● Assignment:
Set down exactly the lines in the records below that run from the line with "Where do they meet?" to the line with "Model: It ranks far", inclusive, and nothing more.

-------------------------

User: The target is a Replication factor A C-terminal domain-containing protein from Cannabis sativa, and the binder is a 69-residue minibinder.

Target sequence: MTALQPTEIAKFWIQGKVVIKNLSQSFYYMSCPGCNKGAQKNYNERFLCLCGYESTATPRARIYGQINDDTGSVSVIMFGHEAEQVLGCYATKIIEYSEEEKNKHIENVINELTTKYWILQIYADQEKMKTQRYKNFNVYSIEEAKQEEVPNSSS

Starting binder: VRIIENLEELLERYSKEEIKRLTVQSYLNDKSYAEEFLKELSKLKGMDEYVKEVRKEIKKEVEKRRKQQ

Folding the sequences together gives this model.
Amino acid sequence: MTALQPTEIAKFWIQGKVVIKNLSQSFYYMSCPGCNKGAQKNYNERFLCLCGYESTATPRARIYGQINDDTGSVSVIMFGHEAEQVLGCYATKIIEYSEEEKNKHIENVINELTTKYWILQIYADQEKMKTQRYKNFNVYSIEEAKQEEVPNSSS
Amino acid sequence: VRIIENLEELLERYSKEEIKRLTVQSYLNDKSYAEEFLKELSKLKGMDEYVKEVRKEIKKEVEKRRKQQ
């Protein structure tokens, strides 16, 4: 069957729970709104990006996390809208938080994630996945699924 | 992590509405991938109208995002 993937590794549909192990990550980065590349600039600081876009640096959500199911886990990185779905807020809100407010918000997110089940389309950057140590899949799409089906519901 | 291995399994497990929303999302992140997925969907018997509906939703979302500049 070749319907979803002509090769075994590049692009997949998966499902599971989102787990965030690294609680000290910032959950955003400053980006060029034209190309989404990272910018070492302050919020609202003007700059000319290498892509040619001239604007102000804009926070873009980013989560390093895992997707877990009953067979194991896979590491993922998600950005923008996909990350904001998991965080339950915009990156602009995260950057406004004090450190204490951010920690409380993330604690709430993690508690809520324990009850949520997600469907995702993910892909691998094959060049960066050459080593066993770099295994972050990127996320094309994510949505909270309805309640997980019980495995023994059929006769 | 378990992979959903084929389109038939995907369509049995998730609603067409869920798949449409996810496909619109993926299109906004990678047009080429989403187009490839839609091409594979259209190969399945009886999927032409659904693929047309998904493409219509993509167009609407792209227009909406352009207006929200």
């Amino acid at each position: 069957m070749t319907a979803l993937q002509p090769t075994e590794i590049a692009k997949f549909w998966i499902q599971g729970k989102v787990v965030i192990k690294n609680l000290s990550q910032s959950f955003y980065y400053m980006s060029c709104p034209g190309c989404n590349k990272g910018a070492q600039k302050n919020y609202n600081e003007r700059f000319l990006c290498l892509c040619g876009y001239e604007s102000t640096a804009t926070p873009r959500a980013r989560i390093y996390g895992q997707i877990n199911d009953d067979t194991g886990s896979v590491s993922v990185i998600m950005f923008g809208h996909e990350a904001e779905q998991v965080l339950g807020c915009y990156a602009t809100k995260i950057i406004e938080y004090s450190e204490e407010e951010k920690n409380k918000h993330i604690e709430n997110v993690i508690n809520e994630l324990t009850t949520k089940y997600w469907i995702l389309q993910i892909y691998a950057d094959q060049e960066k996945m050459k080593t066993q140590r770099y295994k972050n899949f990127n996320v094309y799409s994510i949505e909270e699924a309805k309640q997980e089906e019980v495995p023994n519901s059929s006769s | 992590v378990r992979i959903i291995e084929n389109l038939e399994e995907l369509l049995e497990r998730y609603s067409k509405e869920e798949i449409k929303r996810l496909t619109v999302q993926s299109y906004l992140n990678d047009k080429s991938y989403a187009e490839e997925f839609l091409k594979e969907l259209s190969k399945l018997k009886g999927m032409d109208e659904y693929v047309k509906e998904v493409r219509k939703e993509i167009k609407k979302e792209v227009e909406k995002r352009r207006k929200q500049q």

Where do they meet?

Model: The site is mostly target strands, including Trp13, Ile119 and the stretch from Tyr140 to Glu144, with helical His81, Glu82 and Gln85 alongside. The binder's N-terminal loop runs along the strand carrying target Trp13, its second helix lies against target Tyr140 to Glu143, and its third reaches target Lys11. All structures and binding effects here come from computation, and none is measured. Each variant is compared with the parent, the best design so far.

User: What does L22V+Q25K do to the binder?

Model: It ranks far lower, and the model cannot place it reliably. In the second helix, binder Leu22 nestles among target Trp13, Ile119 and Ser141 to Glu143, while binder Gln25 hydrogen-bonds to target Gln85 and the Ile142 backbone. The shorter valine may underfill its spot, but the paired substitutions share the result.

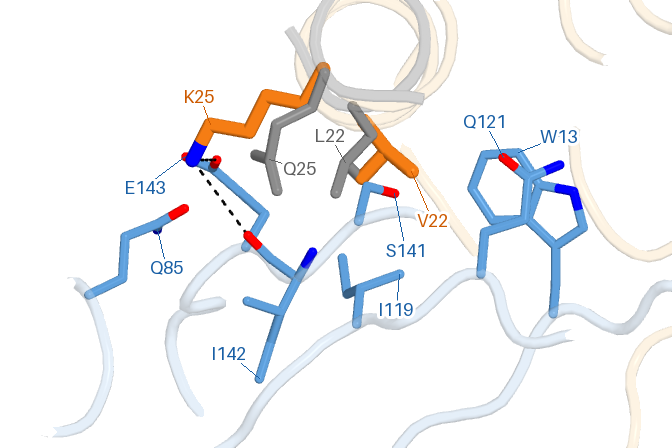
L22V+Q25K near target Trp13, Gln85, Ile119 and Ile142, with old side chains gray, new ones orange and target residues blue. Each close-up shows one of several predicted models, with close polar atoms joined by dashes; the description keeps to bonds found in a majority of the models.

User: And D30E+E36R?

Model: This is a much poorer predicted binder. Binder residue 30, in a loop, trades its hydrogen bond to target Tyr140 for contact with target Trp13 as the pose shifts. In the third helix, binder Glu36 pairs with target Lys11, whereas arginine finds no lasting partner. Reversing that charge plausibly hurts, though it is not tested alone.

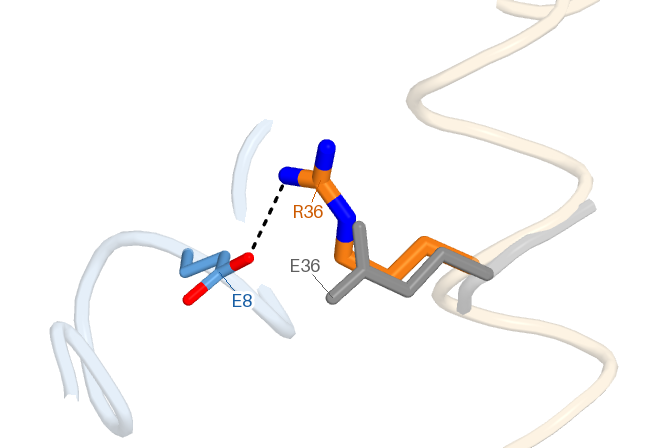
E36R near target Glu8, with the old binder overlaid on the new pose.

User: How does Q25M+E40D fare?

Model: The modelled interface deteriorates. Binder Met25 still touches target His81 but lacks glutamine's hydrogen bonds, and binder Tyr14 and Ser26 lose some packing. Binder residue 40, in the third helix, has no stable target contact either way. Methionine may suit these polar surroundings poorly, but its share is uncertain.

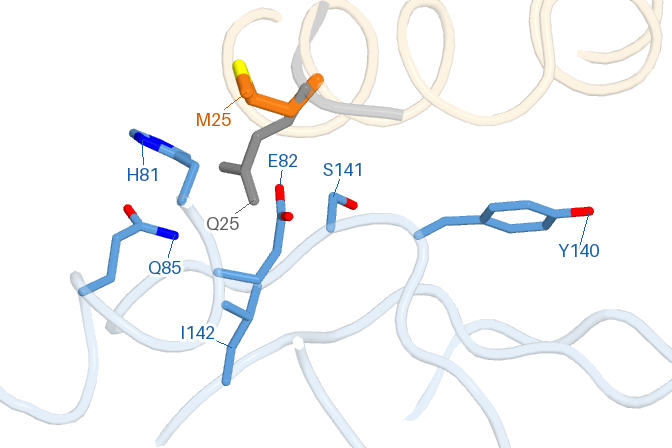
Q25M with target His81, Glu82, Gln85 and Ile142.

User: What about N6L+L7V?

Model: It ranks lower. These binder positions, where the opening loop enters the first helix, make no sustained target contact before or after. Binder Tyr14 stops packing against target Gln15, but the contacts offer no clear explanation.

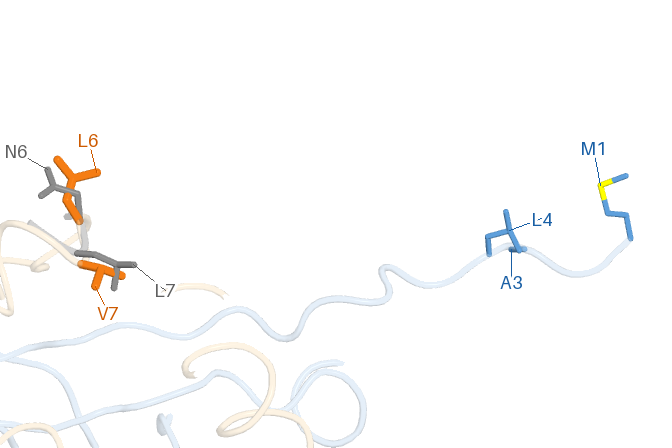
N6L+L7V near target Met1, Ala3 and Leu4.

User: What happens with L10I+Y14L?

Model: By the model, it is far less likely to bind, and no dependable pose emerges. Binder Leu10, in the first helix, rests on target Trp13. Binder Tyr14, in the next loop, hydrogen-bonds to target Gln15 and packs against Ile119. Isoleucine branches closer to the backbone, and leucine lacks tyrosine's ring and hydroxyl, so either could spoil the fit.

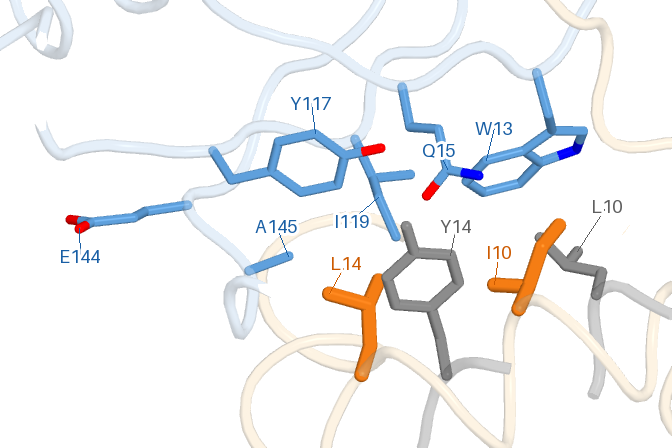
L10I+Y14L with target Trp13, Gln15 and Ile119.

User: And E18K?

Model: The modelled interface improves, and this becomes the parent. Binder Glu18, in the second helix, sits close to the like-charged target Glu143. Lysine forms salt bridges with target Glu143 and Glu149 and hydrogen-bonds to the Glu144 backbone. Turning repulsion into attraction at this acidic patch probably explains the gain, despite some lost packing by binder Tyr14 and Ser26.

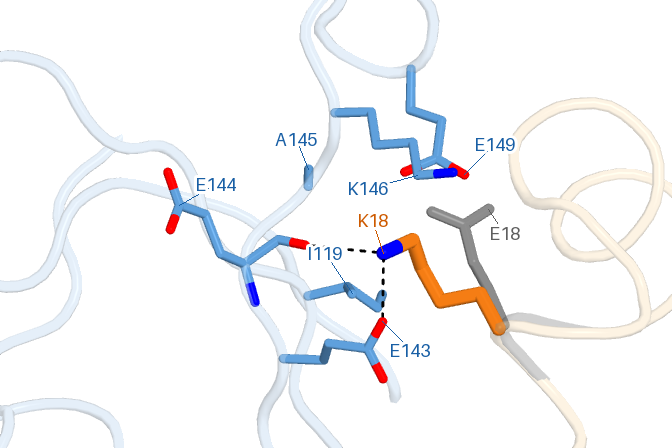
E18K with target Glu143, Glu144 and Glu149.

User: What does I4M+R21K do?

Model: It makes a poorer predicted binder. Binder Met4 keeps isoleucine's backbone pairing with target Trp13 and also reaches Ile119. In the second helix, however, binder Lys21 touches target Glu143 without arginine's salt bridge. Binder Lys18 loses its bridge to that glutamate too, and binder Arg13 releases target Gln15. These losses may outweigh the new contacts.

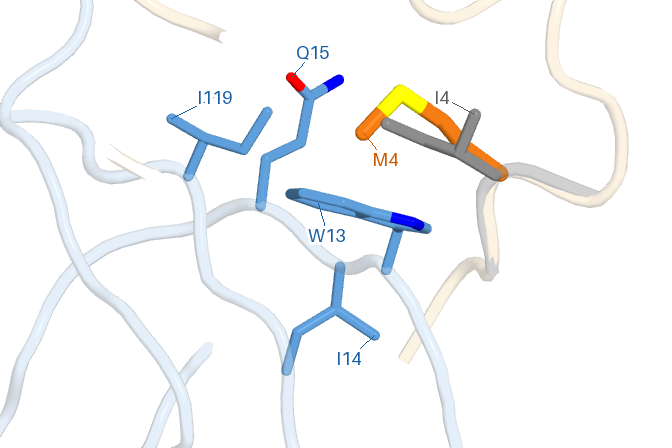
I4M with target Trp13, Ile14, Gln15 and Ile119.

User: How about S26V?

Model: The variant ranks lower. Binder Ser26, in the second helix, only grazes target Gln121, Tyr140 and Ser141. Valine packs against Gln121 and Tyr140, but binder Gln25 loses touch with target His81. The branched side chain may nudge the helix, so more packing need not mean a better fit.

-------------------------

● Your response:
Where do they meet?

Model: The site is mostly target strands, including Trp13, Ile119 and the stretch from Tyr140 to Glu144, with helical His81, Glu82 and Gln85 alongside. The binder's N-terminal loop runs along the strand carrying target Trp13, its second helix lies against target Tyr140 to Glu143, and its third reaches target Lys11. All structures and binding effects here come from computation, and none is measured. Each variant is compared with the parent, the best design so far.

User: What does L22V+Q25K do to the binder?

Model: It ranks far lower, and the model cannot place it reliably. In the second helix, binder Leu22 nestles among target Trp13, Ile119 and Ser141 to Glu143, while binder Gln25 hydrogen-bonds to target Gln85 and the Ile142 backbone. The shorter valine may underfill its spot, but the paired substitutions share the result.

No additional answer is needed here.